Excerpted data Start Marker

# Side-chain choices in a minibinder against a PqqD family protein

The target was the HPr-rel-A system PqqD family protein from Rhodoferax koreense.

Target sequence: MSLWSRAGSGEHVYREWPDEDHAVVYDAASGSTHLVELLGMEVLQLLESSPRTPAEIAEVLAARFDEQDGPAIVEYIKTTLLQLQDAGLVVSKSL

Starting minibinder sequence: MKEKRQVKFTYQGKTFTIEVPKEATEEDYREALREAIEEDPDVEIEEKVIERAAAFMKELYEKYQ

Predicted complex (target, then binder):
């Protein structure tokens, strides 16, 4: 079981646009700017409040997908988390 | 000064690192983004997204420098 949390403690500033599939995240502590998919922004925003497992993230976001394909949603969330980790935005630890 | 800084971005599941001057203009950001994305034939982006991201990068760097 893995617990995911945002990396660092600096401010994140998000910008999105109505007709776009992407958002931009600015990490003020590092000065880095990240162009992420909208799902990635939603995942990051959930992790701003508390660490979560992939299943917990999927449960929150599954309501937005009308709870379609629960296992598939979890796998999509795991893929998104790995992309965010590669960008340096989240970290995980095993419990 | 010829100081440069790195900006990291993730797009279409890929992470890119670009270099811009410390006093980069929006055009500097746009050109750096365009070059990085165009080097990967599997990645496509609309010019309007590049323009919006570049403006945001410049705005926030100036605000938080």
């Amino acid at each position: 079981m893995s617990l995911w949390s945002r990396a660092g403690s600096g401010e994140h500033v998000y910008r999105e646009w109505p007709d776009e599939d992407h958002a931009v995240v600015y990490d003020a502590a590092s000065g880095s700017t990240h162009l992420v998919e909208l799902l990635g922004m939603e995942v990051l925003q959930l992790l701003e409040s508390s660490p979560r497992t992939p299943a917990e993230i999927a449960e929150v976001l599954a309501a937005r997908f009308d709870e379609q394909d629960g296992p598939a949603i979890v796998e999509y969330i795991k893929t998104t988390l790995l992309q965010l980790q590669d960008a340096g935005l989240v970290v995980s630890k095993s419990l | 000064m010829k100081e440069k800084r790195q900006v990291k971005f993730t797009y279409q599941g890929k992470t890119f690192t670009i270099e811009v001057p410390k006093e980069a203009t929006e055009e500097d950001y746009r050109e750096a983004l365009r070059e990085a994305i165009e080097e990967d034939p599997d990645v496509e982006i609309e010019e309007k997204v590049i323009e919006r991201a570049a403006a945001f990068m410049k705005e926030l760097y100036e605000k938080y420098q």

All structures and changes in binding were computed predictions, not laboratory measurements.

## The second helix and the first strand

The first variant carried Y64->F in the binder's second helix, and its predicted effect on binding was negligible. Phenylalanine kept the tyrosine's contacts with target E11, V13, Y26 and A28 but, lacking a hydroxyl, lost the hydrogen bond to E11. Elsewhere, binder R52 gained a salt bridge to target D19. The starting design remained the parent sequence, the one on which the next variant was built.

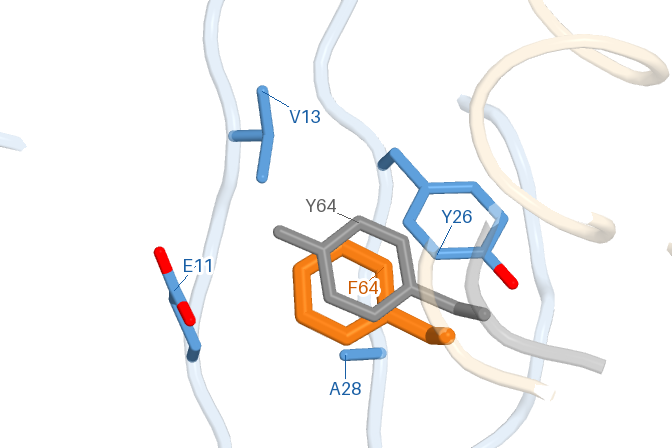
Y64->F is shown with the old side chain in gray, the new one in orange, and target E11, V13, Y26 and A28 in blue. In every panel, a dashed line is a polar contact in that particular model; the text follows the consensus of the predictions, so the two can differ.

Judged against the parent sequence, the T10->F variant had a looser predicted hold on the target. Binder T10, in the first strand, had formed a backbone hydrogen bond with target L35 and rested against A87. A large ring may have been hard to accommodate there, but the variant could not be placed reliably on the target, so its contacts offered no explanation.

Excerpted data End Marker

§ Problem details:
The reply must hold each line of the records verbatim and no pictures.

§ Answer to this problem:
# Side-chain choices in a minibinder against a PqqD family protein

The target was the HPr-rel-A system PqqD family protein from Rhodoferax koreense.

Target sequence: MSLWSRAGSGEHVYREWPDEDHAVVYDAASGSTHLVELLGMEVLQLLESSPRTPAEIAEVLAARFDEQDGPAIVEYIKTTLLQLQDAGLVVSKSL

Starting minibinder sequence: MKEKRQVKFTYQGKTFTIEVPKEATEEDYREALREAIEEDPDVEIEEKVIERAAAFMKELYEKYQ

Predicted complex (target, then binder):
């Protein structure tokens, strides 16, 4: 079981646009700017409040997908988390 | 000064690192983004997204420098 949390403690500033599939995240502590998919922004925003497992993230976001394909949603969330980790935005630890 | 800084971005599941001057203009950001994305034939982006991201990068760097 893995617990995911945002990396660092600096401010994140998000910008999105109505007709776009992407958002931009600015990490003020590092000065880095990240162009992420909208799902990635939603995942990051959930992790701003508390660490979560992939299943917990999927449960929150599954309501937005009308709870379609629960296992598939979890796998999509795991893929998104790995992309965010590669960008340096989240970290995980095993419990 | 010829100081440069790195900006990291993730797009279409890929992470890119670009270099811009410390006093980069929006055009500097746009050109750096365009070059990085165009080097990967599997990645496509609309010019309007590049323009919006570049403006945001410049705005926030100036605000938080």
């Amino acid at each position: 079981m893995s617990l995911w949390s945002r990396a660092g403690s600096g401010e994140h500033v998000y910008r999105e646009w109505p007709d776009e599939d992407h958002a931009v995240v600015y990490d003020a502590a590092s000065g880095s700017t990240h162009l992420v998919e909208l799902l990635g922004m939603e995942v990051l925003q959930l992790l701003e409040s508390s660490p979560r497992t992939p299943a917990e993230i999927a449960e929150v976001l599954a309501a937005r997908f009308d709870e379609q394909d629960g296992p598939a949603i979890v796998e999509y969330i795991k893929t998104t988390l790995l992309q965010l980790q590669d960008a340096g935005l989240v970290v995980s630890k095993s419990l | 000064m010829k100081e440069k800084r790195q900006v990291k971005f993730t797009y279409q599941g890929k992470t890119f690192t670009i270099e811009v001057p410390k006093e980069a203009t929006e055009e500097d950001y746009r050109e750096a983004l365009r070059e990085a994305i165009e080097e990967d034939p599997d990645v496509e982006i609309e010019e309007k997204v590049i323009e919006r991201a570049a403006a945001f990068m410049k705005e926030l760097y100036e605000k938080y420098q």

All structures and changes in binding were computed predictions, not laboratory measurements.

## The second helix and the first strand

The first variant carried Y64->F in the binder's second helix, and its predicted effect on binding was negligible. Phenylalanine kept the tyrosine's contacts with target E11, V13, Y26 and A28 but, lacking a hydroxyl, lost the hydrogen bond to E11. Elsewhere, binder R52 gained a salt bridge to target D19. The starting design remained the parent sequence, the one on which the next variant was built.

Y64->F is shown with the old side chain in gray, the new one in orange, and target E11, V13, Y26 and A28 in blue. In every panel, a dashed line is a polar contact in that particular model; the text follows the consensus of the predictions, so the two can differ.

Judged against the parent sequence, the T10->F variant had a looser predicted hold on the target. Binder T10, in the first strand, had formed a backbone hydrogen bond with target L35 and rested against A87. A large ring may have been hard to accommodate there, but the variant could not be placed reliably on the target, so its contacts offered no explanation.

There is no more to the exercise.